--- Available data Enclosed Below ---
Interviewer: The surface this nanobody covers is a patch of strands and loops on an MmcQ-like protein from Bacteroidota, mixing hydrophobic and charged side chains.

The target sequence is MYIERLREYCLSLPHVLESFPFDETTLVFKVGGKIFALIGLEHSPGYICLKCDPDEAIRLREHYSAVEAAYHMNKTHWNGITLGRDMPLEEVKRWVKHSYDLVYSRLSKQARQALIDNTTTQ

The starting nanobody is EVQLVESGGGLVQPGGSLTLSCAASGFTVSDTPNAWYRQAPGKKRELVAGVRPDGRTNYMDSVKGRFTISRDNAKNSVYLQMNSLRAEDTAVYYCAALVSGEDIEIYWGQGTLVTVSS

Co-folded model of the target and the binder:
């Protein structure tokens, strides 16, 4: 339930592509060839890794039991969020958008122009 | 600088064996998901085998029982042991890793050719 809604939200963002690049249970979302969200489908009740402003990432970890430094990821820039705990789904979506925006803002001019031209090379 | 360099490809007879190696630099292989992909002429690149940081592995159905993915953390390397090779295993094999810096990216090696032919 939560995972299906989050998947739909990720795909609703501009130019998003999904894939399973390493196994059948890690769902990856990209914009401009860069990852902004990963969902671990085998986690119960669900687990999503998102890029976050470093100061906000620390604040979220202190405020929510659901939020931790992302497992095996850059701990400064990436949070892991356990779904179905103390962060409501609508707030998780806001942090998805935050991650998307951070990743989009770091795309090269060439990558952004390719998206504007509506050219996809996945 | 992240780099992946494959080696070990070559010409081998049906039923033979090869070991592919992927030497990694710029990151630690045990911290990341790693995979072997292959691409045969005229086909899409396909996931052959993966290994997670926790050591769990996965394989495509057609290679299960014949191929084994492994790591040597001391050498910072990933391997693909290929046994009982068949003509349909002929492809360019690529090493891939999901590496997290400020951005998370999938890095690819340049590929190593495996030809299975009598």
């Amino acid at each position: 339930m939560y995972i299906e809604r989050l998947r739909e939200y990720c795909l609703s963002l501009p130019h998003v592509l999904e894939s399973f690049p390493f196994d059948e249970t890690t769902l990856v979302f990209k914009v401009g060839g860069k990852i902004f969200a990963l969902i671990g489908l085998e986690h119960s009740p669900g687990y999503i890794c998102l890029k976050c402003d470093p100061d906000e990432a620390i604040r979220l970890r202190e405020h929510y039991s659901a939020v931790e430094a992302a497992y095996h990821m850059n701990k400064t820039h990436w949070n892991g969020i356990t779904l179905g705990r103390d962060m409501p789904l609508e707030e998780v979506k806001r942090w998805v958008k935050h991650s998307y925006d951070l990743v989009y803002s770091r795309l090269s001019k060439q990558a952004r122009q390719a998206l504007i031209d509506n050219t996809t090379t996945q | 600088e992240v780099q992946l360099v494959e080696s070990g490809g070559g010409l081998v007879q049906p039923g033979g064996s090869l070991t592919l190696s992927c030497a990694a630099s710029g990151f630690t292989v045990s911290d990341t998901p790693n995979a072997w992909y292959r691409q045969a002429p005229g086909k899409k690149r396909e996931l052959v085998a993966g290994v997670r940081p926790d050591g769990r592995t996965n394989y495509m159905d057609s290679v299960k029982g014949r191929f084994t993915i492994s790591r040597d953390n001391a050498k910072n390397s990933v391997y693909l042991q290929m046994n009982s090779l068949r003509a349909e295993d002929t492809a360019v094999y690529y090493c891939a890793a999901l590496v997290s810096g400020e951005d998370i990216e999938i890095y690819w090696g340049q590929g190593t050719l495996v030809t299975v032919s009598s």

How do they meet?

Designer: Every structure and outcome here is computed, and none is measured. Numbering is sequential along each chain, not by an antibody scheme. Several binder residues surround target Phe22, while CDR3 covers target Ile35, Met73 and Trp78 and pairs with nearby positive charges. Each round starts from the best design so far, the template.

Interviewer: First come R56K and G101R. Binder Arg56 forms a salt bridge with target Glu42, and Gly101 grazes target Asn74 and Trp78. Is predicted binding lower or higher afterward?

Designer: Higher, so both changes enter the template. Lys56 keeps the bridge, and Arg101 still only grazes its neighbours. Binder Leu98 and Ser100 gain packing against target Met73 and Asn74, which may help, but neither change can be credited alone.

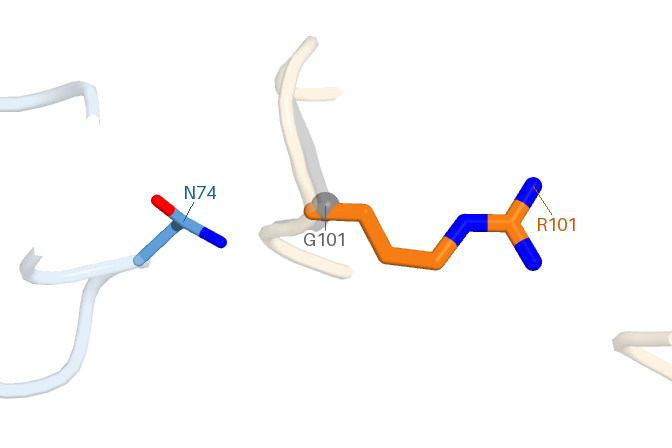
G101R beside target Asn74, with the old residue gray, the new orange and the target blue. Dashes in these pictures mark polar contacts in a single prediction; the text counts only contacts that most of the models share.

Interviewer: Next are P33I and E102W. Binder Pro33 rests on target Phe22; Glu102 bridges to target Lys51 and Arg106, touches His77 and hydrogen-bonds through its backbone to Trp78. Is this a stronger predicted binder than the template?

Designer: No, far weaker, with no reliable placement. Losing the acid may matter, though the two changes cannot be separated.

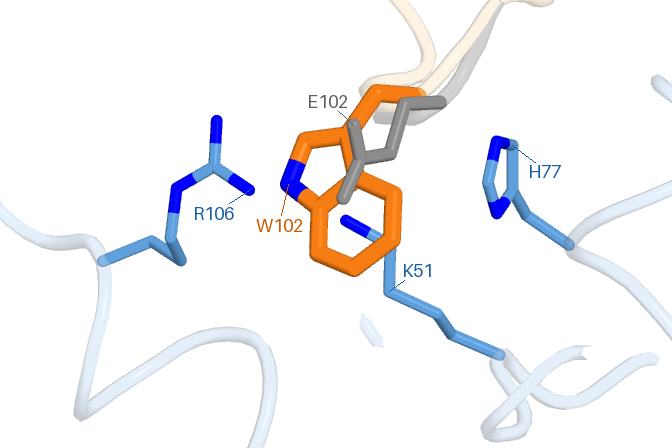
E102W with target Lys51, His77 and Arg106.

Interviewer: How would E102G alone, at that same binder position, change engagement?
--- End of Enclosed Available data ---
#### [Exercise instructions]
Copy out the listing above, line by line and exactly, from its first line to the line holding "structure tokens, strides", inclusive.

#### [Task solution]
Interviewer: The surface this nanobody covers is a patch of strands and loops on an MmcQ-like protein from Bacteroidota, mixing hydrophobic and charged side chains.

The target sequence is MYIERLREYCLSLPHVLESFPFDETTLVFKVGGKIFALIGLEHSPGYICLKCDPDEAIRLREHYSAVEAAYHMNKTHWNGITLGRDMPLEEVKRWVKHSYDLVYSRLSKQARQALIDNTTTQ

The starting nanobody is EVQLVESGGGLVQPGGSLTLSCAASGFTVSDTPNAWYRQAPGKKRELVAGVRPDGRTNYMDSVKGRFTISRDNAKNSVYLQMNSLRAEDTAVYYCAALVSGEDIEIYWGQGTLVTVSS

Co-folded model of the target and the binder:
């Protein structure tokens, strides 16, 4: 339930592509060839890794039991969020958008122009 | 600088064996998901085998029982042991890793050719 809604939200963002690049249970979302969200489908009740402003990432970890430094990821820039705990789904979506925006803002001019031209090379 | 360099490809007879190696630099292989992909002429690149940081592995159905993915953390390397090779295993094999810096990216090696032919 939560995972299906989050998947739909990720795909609703501009130019998003999904894939399973390493196994059948890690769902990856990209914009401009860069990852902004990963969902671990085998986690119960669900687990999503998102890029976050470093100061906000620390604040979220202190405020929510659901939020931790992302497992095996850059701990400064990436949070892991356990779904179905103390962060409501609508707030998780806001942090998805935050991650998307951070990743989009770091795309090269060439990558952004390719998206504007509506050219996809996945 | 992240780099992946494959080696070990070559010409081998049906039923033979090869070991592919992927030497990694710029990151630690045990911290990341790693995979072997292959691409045969005229086909899409396909996931052959993966290994997670926790050591769990996965394989495509057609290679299960014949191929084994492994790591040597001391050498910072990933391997693909290929046994009982068949003509349909002929492809360019690529090493891939999901590496997290400020951005998370999938890095690819340049590929190593495996030809299975009598």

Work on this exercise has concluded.